In this project I compared 6 popular unsupervised learning algorithms (2 clustering, 4 dimensionality reduction) against 2 different data sets (wine quality and adult income) with the goal being accurate prediction. Only the adult income data set results are described below, see the full report for wine quality results.

Clustering Algorithms:

  • k-means clustering (KM)
  • Expectation Maximization (EM)

Dimensionality Reduction Algorithms:

  • Principal Component Analysis (PCA)
  • Independent Component Analysis (ICA)
  • Randomized Projections (RP)
  • Truncated SVD

After intially trying each unsupervised learning approach independently, I couple each dimensionality reduction algorithm with a clustering algorithm. Then a neural network supervised learning algorithm is run on dimensionality reduced data and further, dimensionality reduced and clustered data.

The full report is available here: Report

The Data

The adult income problem classifies adults into one of two income categories: ‘>50K’, or ‘<=50K’. The ‘>50K’ category identifies individuals that earned more than $50,000 in the given year, 1994. The ‘<=50K’ category identifies individuals that earned less than or equal to $50,000. $50,000 in 1994 is approximately $81,000 in today’s terms. The data has 13 attributes, 5 of which are real valued (age, hours worked per week, etc), and 8 of which are categorical (education, marital status, race, etc).

Clustering Algorithms

The data set was scaled and standardized and run through 1-100 clusters for each clustering algorithm. The results were reviewed and graphs were produced for deeper analysis (full results available in the report linked above).

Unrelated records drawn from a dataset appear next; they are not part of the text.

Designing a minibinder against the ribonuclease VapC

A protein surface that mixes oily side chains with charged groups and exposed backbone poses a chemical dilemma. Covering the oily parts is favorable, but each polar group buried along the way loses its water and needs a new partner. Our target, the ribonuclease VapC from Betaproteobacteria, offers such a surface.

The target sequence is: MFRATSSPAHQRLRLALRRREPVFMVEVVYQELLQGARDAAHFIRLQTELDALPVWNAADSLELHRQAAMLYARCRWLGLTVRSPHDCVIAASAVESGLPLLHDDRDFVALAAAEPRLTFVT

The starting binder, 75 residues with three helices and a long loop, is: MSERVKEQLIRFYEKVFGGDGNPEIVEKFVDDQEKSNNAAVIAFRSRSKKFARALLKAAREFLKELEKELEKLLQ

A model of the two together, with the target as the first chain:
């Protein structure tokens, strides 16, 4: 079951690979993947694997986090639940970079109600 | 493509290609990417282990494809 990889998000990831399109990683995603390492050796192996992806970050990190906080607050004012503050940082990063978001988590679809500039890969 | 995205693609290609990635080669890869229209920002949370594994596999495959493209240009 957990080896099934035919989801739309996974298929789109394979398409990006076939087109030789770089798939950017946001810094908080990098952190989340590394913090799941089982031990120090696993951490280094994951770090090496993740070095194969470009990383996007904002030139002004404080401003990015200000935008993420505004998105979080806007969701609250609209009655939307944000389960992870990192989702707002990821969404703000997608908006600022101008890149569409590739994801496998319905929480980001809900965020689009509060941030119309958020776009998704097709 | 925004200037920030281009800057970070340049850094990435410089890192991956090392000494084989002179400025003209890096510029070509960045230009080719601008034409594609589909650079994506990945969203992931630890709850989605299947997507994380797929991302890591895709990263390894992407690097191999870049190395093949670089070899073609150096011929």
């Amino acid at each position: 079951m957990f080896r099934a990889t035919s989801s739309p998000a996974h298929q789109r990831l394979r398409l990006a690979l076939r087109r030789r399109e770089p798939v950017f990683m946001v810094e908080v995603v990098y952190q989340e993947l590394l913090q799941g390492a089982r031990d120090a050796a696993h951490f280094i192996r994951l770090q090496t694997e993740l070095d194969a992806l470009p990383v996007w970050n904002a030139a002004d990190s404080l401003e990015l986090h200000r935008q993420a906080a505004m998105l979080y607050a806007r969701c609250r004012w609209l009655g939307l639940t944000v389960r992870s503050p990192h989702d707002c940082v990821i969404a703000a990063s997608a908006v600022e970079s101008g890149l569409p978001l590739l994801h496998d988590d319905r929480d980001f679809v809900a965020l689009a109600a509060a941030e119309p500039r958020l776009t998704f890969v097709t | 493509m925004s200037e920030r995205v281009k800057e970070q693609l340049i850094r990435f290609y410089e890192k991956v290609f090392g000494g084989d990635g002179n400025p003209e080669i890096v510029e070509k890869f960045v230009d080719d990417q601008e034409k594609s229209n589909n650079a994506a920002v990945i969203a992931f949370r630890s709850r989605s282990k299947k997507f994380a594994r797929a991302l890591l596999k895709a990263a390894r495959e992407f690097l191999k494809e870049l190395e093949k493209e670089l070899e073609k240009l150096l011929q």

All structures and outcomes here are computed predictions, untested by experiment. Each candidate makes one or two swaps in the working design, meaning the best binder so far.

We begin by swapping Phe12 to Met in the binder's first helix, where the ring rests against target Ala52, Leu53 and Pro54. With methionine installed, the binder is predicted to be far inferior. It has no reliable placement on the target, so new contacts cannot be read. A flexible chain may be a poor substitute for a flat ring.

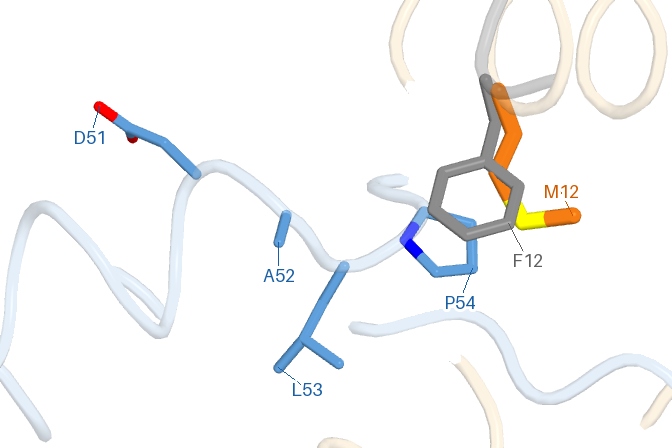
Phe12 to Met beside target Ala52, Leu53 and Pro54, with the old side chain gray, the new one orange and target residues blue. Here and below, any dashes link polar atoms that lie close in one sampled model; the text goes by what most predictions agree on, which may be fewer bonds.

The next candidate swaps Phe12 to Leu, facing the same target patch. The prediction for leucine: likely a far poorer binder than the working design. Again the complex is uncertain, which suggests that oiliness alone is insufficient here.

On analyzing k-means clustering, 2 clusters was found as the optimal number of clusters.

When performing expectation maximization, 2 clusters was found as the optimal number of clusters.

Expectation maximization appears to be more willing to create clusters from multiple features.

Dimensionality Reduction Algorithms

The data set was scaled and standardized and run through 1-45 components. The output of each dimensionality reduction algorithm was run through an SVM learner and optimized based on the results. Reconstruction error was checked for PCA, RP, and SVD. Kurtosis was checked for ICA.

Income Dimensionality Reduction Chart

By categorizing 84% of the CV results and 84% of the test set correctly with SVM, Truncated SVD algorithm performed best on the data with 34 components.

Clustering on Dimensionality Reduced Data

I used the same methodology discussed in the clustering section to determine the appropriate number of clusters for each clustering algorithm on each dataset. I used the optimal number of components discussed in dimensionality reduction above as inputs and reduced the dimension of the data before running the clustering algorithms.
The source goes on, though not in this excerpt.